He held that opportunity in his hands. And now it's gone.
Who put that burden of responsibility on A-Rod's shoulders to begin with? You and your colleagues, Mr. Stark. Some of us here never believed for a second that a guy like A-Rod was Christ reborn as a ballplayer.
Why was A-Rod expected not to cave into the pressure that other superstars did? Why was he pinged as the golden angel in the midst of this madness?
He's failed to live up to the expectations you set for him because those expectations were completely unrealistic. Perhaps it would have been better to wait until all the evidence had been collected before you chose him of all people as the savior of the game.
He was the one man on the planet with the chance to resuscitate the greatest record in sports. He was the one man on the planet with the chance to rebuild his sport's sacred bridge to the glory days.
The glory days of segregation and spitballs? Of corked bats and game fixing? Of treating the talented individuals who invest their lives in providing entertainment for millions like complete and utter crap?
And now he'll never get that back, no matter how many more home run trots he makes.
I do have some measure of sympathy for him, though. We can't forget that these test results were supposed to be confidential. So the leaking of the results of those tests -- particularly his tests -- is outrageous on one level, suspicious on another.
I also know that he isn't alone. I know there are 103 other positive tests on that list, capable of being leaked any minute. And I know there are hundreds of other players who never failed a test, who never have had a finger pointed, who never have come up in this conversation, who are just as guilty of performance-enhancing-drug use as the names we spend all our time talking about.
So even now, it isn't particularly fair to single out A-Rod. I'll concede that.
But those are all just subplots to the big show, under A-Rod's big top. And that show isn't going to close for the rest of Alex Rodriguez's life.
He should resign himself to that before he takes another step or utters another word. The yolk is never going back inside the egg. So whatever he does next, however he explains himself this week and next week and for the rest of his career, all he can possibly accomplish is damage control.
But the damage itself already has been done. And it's never going to be undone.
That's the crime here. Oh, it may not just be his crime. It's a crime shared by everyone who allowed the steroid era to exist and persist.
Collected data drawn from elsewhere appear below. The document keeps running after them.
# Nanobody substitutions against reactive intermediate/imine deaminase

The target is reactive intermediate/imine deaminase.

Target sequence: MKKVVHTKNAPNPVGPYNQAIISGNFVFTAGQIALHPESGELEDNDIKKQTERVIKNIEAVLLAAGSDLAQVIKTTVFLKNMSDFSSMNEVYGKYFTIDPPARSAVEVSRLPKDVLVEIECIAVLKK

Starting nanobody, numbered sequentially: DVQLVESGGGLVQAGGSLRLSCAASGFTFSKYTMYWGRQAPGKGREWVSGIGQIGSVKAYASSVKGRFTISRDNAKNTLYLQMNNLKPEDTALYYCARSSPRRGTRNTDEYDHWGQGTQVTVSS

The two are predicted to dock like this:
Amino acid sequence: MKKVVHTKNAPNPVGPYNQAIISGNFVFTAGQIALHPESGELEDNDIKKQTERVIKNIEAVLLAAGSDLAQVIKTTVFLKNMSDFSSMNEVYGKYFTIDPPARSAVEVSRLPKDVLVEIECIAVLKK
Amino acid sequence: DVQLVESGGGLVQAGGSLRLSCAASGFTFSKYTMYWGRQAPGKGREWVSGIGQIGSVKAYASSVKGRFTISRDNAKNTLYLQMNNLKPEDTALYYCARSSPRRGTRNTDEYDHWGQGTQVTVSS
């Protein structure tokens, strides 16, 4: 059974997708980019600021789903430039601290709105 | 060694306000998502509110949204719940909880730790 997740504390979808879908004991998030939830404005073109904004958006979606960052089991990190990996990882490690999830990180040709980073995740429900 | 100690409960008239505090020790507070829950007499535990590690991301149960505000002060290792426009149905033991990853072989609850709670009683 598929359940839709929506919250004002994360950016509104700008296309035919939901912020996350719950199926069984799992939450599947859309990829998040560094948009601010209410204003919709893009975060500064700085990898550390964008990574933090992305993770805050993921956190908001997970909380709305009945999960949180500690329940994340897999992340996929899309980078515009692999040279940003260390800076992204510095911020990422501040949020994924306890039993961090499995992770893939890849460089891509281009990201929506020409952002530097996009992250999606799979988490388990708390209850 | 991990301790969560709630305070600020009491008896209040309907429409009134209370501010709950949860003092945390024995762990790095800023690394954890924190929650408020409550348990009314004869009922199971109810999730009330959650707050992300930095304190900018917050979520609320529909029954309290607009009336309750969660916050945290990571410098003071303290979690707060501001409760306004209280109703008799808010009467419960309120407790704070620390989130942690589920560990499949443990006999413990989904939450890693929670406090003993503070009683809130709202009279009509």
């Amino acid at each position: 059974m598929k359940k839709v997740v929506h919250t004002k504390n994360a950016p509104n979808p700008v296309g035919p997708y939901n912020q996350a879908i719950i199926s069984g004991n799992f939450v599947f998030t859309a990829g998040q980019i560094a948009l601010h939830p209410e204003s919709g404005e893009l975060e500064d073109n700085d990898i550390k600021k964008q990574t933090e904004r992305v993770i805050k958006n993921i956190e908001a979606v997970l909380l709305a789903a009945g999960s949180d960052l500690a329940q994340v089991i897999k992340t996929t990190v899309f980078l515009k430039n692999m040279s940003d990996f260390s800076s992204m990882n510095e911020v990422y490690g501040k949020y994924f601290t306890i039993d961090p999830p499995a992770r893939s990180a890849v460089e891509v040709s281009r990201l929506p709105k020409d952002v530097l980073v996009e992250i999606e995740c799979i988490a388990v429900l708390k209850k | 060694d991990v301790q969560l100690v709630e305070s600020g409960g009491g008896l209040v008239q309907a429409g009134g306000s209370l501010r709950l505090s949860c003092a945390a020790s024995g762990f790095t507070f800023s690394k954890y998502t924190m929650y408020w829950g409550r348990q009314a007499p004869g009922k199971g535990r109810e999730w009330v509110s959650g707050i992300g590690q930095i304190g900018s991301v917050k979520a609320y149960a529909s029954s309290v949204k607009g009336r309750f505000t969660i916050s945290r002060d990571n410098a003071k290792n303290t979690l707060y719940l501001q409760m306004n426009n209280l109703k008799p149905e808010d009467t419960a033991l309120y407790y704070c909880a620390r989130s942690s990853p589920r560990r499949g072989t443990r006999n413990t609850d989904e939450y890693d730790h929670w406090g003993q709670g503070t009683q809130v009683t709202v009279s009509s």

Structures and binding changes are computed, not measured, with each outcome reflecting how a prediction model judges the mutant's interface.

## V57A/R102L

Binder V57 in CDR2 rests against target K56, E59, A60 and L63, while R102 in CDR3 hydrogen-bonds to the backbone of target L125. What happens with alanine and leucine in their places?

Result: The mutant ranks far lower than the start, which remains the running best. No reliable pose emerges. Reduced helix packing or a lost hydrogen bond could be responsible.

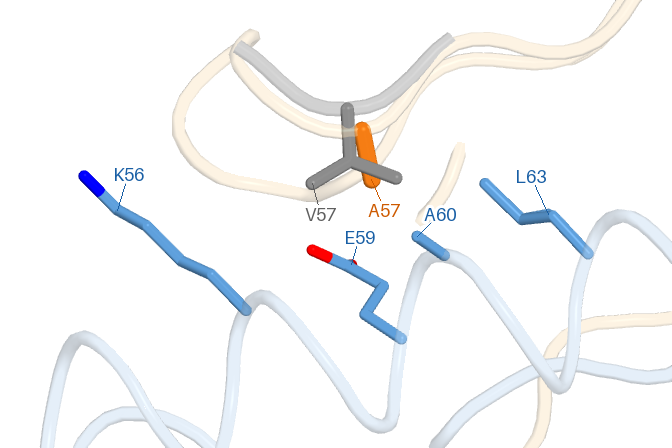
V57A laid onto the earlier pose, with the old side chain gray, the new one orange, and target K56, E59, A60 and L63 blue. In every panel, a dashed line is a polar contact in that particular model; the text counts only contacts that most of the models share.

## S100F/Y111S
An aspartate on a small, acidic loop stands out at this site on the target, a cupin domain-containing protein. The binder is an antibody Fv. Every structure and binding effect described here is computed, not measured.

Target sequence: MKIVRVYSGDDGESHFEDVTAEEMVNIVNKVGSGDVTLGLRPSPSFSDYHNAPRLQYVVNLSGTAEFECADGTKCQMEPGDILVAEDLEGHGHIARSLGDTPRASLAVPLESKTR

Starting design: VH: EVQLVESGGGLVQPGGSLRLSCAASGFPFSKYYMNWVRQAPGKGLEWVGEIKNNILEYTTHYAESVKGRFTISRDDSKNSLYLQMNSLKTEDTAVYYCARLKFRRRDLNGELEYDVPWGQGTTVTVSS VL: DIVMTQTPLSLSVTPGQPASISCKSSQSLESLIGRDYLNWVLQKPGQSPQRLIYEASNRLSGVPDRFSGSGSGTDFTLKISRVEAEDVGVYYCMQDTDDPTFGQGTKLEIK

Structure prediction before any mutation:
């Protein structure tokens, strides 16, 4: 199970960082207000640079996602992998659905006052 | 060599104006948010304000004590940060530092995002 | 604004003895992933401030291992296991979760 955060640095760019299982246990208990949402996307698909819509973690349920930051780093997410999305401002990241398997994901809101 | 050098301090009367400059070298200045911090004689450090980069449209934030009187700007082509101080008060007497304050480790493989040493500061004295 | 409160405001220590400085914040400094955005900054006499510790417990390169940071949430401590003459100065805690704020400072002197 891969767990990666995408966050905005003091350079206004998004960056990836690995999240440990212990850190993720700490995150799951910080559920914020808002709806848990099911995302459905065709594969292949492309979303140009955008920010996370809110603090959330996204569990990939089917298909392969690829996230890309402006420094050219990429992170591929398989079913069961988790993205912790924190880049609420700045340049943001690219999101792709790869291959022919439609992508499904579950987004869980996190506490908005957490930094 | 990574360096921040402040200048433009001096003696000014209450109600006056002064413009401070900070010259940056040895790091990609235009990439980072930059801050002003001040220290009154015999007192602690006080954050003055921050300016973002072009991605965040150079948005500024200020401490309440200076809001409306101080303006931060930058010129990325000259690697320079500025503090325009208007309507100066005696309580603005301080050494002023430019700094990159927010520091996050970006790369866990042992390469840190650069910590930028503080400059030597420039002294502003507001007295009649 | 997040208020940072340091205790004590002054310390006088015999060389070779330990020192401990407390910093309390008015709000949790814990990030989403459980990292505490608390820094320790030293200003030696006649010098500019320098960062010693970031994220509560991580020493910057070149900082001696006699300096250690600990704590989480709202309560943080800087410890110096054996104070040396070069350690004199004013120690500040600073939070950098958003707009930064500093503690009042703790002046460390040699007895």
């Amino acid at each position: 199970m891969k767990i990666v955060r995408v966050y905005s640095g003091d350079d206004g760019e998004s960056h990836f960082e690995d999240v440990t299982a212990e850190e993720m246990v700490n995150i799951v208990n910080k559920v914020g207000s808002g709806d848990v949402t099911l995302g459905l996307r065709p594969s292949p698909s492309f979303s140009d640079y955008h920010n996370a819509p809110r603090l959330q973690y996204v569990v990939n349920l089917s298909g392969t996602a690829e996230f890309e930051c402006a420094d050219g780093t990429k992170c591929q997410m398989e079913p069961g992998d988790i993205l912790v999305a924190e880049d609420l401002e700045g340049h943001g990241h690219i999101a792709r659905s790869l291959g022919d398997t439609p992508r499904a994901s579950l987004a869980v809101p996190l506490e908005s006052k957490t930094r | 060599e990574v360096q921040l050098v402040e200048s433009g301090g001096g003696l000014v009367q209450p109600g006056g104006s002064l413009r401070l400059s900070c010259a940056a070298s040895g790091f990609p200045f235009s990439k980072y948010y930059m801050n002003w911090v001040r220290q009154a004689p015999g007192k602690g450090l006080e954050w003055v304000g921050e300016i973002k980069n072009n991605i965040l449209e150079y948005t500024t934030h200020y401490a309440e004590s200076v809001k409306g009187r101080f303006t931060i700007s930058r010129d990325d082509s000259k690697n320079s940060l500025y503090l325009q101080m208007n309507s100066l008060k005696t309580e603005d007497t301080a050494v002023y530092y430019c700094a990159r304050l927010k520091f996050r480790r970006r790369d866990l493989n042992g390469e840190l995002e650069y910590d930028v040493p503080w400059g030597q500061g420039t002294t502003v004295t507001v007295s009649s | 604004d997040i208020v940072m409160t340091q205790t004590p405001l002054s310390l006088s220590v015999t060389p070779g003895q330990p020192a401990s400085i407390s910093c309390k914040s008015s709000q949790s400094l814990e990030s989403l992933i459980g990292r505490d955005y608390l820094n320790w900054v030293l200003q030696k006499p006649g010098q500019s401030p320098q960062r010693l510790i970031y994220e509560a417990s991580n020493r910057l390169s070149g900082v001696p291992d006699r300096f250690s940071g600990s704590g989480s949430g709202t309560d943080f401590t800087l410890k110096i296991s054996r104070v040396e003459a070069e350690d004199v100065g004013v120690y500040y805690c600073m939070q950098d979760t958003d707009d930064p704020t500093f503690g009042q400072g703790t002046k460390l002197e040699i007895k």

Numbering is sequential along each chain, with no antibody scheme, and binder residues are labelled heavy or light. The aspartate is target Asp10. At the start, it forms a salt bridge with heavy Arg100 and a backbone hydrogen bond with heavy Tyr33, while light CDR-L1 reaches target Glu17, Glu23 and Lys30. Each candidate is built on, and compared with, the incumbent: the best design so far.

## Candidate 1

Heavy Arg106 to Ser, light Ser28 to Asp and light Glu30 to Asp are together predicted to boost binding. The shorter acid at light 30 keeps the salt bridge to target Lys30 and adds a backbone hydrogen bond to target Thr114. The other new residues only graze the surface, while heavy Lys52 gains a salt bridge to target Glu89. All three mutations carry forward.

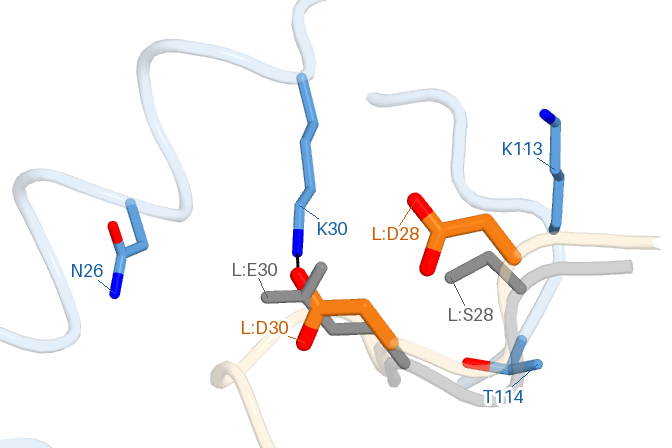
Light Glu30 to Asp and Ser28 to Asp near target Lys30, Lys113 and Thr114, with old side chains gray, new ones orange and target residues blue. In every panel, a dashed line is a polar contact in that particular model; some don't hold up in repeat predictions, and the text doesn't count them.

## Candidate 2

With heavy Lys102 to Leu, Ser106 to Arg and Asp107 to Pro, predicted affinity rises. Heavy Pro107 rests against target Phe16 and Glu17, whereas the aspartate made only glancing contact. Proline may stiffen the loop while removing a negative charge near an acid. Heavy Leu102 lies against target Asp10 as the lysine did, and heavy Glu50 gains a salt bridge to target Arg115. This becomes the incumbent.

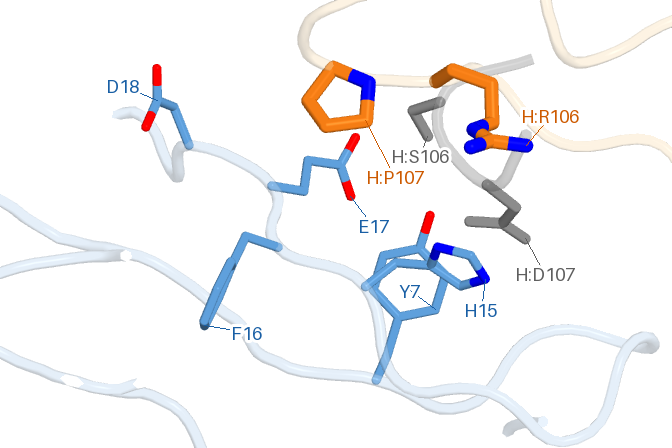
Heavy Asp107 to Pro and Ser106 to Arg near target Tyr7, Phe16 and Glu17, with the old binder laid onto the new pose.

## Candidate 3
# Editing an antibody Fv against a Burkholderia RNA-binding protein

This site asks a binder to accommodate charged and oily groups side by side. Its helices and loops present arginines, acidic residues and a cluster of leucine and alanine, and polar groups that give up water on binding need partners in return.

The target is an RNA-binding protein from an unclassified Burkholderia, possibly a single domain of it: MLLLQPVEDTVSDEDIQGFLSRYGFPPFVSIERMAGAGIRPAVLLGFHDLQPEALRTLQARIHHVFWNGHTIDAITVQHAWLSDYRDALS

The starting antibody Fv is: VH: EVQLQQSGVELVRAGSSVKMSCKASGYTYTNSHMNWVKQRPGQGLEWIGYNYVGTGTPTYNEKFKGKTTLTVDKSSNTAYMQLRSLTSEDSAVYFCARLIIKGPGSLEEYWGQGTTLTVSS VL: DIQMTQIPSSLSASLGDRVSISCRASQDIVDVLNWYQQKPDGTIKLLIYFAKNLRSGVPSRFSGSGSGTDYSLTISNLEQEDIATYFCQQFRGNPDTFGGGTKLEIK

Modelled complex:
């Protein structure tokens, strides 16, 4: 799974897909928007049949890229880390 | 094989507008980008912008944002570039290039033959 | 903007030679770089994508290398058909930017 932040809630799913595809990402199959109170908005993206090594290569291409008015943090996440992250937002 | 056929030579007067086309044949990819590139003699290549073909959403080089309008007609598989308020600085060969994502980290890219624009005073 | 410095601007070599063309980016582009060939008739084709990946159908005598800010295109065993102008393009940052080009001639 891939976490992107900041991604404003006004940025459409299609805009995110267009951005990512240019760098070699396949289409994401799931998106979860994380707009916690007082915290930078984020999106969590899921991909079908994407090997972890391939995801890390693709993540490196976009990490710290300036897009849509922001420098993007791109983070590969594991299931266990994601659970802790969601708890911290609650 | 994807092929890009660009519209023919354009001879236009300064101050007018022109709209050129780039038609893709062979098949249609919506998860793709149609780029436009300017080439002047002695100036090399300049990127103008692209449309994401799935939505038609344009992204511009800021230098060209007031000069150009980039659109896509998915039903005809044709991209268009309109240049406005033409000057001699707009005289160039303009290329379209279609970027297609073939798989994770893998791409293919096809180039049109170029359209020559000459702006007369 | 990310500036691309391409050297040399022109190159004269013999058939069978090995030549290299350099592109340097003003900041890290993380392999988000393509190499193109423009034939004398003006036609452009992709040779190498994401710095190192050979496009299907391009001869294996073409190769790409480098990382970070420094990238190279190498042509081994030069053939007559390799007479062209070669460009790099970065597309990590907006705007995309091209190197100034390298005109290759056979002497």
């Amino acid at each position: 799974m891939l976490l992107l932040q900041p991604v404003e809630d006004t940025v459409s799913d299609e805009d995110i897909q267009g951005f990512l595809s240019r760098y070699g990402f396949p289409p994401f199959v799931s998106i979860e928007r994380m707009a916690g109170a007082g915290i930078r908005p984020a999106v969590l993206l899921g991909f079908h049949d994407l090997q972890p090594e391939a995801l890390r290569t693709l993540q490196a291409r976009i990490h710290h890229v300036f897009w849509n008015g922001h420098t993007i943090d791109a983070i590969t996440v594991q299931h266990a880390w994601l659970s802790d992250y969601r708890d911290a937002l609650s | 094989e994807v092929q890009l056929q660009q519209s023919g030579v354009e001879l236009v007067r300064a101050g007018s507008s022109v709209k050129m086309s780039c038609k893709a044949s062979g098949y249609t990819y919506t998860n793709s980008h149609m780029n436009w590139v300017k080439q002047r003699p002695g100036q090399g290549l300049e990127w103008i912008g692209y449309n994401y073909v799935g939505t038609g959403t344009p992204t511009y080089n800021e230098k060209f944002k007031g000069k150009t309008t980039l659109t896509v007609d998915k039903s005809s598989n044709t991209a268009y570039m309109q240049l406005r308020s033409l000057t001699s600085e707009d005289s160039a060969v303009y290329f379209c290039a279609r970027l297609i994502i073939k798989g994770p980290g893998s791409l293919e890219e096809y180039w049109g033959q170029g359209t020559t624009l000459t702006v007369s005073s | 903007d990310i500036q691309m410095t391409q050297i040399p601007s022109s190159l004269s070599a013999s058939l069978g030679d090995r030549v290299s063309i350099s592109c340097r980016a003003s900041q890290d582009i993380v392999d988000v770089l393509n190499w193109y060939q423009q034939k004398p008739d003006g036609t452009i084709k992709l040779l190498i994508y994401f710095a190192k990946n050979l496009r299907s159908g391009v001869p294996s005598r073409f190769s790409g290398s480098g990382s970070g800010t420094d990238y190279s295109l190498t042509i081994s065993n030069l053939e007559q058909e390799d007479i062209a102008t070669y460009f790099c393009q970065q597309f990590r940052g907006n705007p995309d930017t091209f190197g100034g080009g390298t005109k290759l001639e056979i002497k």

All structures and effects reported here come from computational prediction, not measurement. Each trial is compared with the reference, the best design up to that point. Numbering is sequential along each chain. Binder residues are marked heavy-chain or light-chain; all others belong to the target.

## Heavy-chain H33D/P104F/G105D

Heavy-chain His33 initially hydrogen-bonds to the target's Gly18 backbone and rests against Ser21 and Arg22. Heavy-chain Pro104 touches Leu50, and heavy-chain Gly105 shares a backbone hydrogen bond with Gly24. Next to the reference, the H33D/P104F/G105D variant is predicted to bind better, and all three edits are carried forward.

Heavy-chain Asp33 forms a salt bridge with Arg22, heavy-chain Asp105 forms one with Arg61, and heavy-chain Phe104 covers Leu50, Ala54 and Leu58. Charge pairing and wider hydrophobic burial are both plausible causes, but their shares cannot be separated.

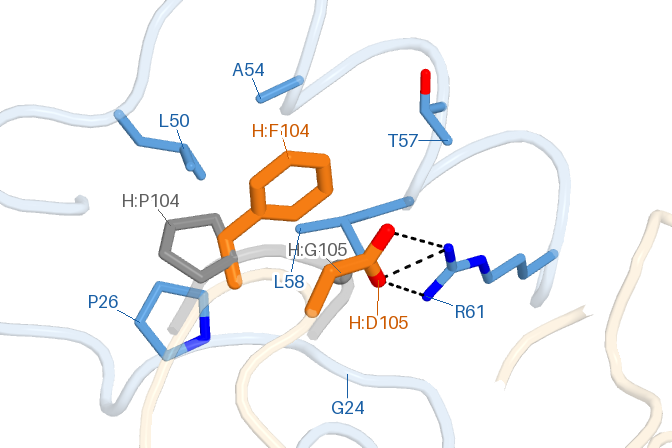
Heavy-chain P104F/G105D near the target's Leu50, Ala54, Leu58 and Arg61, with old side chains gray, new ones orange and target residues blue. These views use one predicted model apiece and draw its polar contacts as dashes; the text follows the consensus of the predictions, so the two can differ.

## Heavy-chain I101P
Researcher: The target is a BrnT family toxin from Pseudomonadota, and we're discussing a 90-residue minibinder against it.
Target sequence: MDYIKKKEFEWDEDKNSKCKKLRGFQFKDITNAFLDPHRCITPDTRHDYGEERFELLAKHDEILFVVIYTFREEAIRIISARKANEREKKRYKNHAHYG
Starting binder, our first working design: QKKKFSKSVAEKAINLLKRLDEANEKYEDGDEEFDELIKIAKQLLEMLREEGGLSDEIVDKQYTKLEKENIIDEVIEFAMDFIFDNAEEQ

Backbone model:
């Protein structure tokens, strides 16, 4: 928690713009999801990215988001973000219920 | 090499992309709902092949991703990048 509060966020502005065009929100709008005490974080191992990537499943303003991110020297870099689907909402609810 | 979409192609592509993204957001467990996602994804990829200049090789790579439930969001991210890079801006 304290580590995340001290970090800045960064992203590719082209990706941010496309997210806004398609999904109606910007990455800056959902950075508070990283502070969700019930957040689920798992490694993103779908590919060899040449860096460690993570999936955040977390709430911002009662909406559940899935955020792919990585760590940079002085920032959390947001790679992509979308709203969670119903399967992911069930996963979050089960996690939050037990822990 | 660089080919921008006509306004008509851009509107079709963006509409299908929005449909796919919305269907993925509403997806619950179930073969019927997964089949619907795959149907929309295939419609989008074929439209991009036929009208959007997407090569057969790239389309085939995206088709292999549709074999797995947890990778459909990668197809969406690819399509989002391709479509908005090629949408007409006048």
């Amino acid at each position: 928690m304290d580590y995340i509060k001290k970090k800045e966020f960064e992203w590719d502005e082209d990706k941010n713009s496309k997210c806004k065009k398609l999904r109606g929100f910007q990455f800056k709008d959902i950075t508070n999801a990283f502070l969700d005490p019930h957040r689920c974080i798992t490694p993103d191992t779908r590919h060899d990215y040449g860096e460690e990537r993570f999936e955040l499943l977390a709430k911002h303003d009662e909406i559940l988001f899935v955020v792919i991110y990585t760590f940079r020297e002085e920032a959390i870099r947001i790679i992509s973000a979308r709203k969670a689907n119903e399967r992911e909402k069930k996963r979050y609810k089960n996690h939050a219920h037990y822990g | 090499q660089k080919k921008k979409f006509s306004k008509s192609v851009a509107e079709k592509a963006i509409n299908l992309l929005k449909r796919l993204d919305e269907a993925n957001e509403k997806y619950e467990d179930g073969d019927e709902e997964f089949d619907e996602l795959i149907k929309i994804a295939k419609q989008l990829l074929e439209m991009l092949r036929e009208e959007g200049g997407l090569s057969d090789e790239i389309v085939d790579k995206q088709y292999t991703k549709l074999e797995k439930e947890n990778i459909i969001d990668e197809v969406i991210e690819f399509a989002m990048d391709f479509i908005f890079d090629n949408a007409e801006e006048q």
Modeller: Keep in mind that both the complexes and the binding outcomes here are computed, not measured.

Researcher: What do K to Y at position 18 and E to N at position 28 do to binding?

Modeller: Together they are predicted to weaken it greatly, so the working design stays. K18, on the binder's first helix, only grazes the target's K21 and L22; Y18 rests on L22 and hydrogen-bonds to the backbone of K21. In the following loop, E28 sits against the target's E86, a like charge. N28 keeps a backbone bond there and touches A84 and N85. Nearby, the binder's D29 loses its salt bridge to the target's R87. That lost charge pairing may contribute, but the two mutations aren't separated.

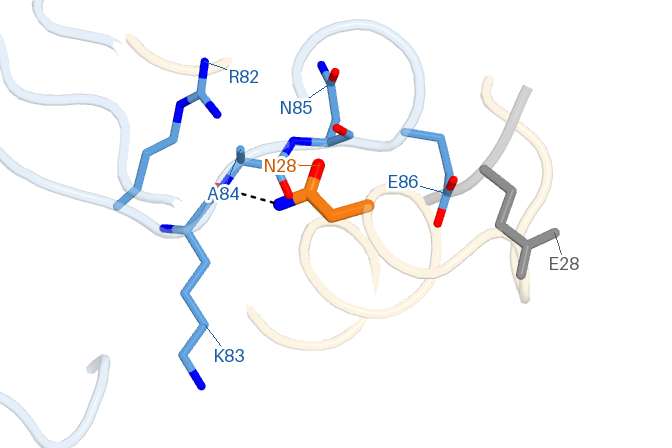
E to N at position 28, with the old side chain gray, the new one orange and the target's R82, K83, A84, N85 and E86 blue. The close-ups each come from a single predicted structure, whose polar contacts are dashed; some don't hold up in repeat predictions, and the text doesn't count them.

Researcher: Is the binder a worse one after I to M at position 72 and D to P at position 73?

But that doesn't make our man A-Rod any more innocent, either. No, in some ways it makes him even more guilty.
He was a special player, with a special gift -- and an even more special opportunity: He was the man with the opportunity to reconnect baseball's once-indelible dotted line between past and present, between great-grandsons and great-grandfathers, between his home plate and your hometown.
And now he's squandered that gift, squandered that once-in-a-lifetime opportunity.
So weep not for what A-Rod has done to himself.
Weep for what he's done to his sport.
No! I refuse to weep. I refuse to buy into this baloney that the league was once pure and has suddenly been corrupted.
The game of baseball it beautiful and perfect—but Major League Baseball has many stains on its historical record. This is merely the result of the human beings who have graced its fields and offices over the years and the flaws that all-too-often complement their strengths.
No one—not A-Rod, Barry Bonds, steroid dealers, owners who turned a blind eye, or even pompous media personalities using their fame to manipulate the mass public about the implications of this mess—can alter the history of baseball. History, after all, is immovable.
What can change is our attitude towards that history. The choice is ours:
We can follow Jayson Stark in declaring that Performance Enhancing Drugs will forever tarnish the sport.
Or we can be a little more optimistic and, while admitting that steroids were a setback for this great game, refuse to let their prevalence infiltrate our interest in the past.
To those who choose the former, I wish you the best of luck.
For those of us who refuse to let MLB history die: let the journey continue.